A reopened economy has changed that dynamic. Even with a potential recession looming in the new year, the industry is showing why it sees itself as resilient to such shocks. The Lipstick Effect should lead to Ulta, Coti, estee lauder (THE -0.68%)and even Olaplex holdings ahead for some time to come.

Coined by Leonard Lauder of Estée Lauder, the lipstick effect was first defined during the market crash caused by the dot-com bubble and the 9/11 market crash. He suggests that companies like beauty care brands shine in tough times because consumers who can’t afford real luxury products turn instead to smaller indulgences like lipstick.

ULTA chart

ULTA data by YCharts

In fact, over the two-year period of 2009-2010, Ulta’s stock value quadrupled (Estée Lauder’s stock increased 171%) as sales rose 34% and profits nearly tripled. And year-to-date, Ulta’s revenue is up 76% over the same period in 2020, while earnings per share have skyrocketed from $0.08 per share two years ago to $17.35 per share this year.
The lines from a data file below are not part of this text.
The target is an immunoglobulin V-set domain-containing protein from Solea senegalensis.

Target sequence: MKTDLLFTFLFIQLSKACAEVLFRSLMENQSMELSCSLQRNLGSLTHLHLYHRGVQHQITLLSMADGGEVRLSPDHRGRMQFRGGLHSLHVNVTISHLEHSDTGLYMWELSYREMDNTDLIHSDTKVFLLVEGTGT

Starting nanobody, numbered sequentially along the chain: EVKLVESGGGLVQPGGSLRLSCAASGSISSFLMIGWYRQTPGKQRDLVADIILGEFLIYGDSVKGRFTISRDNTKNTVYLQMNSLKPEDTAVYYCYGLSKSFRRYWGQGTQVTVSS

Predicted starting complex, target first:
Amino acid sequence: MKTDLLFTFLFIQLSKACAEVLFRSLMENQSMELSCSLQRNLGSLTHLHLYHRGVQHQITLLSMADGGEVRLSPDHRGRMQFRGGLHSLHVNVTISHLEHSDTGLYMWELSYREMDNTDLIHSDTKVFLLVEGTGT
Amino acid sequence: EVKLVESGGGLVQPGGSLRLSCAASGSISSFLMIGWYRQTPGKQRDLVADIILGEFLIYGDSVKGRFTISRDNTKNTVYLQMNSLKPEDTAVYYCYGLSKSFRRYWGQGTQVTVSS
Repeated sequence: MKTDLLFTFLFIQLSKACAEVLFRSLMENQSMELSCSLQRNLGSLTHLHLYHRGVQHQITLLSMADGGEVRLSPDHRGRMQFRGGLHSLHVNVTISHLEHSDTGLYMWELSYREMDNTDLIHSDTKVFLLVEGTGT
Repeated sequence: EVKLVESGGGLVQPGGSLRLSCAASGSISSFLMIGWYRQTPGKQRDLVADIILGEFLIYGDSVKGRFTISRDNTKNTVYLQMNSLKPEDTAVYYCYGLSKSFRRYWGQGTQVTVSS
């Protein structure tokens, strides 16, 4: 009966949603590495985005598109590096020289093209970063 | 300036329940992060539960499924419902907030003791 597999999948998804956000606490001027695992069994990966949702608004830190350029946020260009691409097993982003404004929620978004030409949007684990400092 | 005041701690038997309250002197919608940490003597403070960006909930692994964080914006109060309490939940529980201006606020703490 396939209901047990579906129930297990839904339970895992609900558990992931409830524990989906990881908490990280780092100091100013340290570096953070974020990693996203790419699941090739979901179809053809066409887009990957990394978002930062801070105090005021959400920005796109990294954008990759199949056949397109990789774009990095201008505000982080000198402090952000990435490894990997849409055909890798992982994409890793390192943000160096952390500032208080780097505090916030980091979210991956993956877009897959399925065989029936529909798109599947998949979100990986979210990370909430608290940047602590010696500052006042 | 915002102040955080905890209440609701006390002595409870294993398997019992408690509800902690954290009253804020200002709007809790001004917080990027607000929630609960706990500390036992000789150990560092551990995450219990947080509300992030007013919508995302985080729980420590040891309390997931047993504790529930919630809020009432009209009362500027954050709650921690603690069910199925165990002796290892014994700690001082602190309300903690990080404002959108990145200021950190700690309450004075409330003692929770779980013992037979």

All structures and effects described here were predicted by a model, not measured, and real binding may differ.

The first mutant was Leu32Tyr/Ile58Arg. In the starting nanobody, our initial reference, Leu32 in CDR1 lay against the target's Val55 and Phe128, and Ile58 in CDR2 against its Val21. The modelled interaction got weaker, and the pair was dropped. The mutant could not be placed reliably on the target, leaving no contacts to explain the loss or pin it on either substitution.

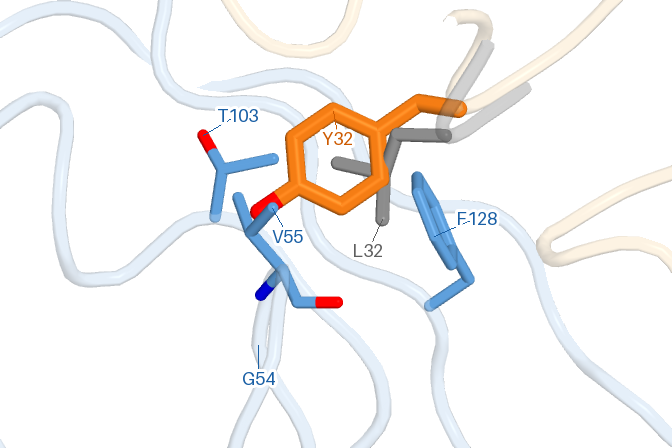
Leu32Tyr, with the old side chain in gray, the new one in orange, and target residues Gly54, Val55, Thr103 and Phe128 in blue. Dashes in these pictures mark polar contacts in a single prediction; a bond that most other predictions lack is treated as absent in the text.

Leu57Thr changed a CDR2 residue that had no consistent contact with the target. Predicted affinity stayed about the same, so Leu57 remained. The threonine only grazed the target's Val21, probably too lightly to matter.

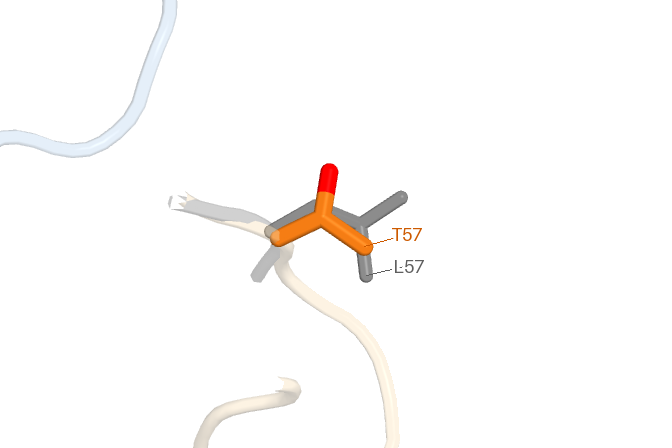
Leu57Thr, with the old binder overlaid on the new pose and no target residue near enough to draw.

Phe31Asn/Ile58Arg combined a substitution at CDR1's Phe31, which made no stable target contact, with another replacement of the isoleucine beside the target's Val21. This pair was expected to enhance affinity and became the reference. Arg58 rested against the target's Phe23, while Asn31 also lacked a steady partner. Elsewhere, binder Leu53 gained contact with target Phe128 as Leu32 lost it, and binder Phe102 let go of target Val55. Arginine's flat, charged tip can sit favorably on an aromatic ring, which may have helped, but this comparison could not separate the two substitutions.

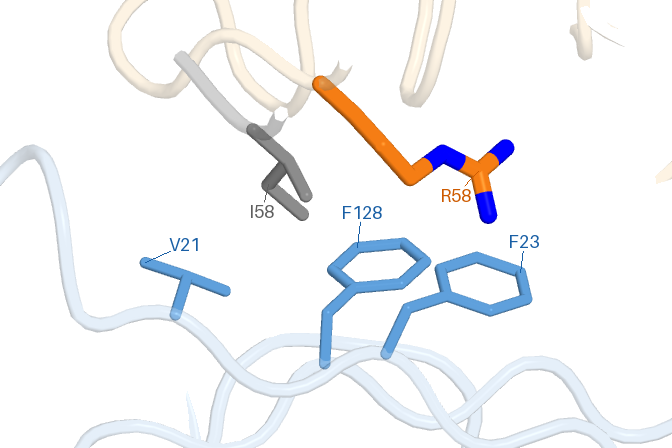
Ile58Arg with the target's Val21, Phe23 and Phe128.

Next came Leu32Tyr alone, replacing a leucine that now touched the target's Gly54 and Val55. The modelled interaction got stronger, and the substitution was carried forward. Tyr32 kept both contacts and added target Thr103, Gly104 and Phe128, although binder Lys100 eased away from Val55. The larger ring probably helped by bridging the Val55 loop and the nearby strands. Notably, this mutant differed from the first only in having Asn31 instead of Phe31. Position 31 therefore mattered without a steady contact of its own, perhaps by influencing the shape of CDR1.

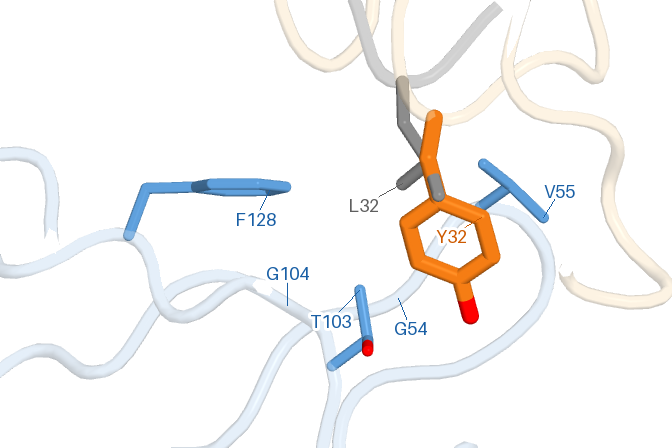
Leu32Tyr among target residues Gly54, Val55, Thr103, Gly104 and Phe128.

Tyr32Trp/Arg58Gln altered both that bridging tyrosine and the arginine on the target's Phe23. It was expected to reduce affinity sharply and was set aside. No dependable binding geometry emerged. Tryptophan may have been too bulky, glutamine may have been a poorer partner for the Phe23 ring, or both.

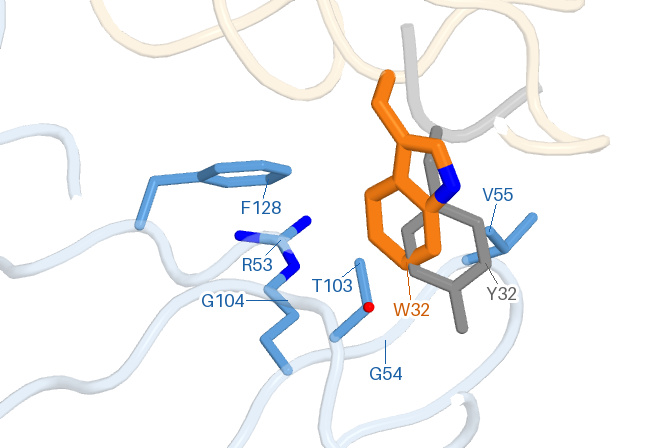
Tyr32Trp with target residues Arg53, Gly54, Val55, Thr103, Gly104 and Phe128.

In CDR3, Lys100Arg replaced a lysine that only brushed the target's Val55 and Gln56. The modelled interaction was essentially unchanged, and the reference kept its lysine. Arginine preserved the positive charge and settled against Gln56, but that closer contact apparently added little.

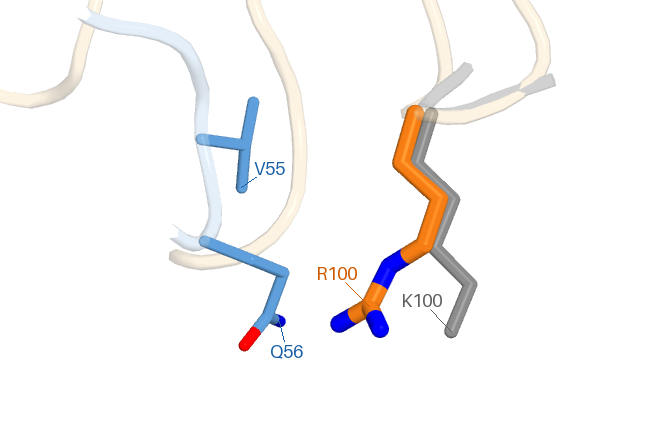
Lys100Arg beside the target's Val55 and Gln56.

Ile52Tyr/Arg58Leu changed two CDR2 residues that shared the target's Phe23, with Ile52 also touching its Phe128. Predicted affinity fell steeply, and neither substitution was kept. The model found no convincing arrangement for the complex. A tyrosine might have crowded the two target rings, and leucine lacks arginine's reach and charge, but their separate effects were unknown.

A stock that gets cheaper as it goes up

While not a luxury brand, Ulta still has significant pricing power, which has boosted its bottom line without impacting customer demand. Despite raising prices this year to help offset the impact of inflation, same-store sales rose nearly 15% in the third quarter, although they enjoyed an increase of nearly 26% last year.

That kind of consumer response allows Ulta to keep opening new stores without fear of cannibalizing existing store sales or margins. The beauty care retailer has opened 35 new locations so far in 2022, but its gross margin increased by 160 basis points to 41.2% of sales compared to 39.6% in the year last.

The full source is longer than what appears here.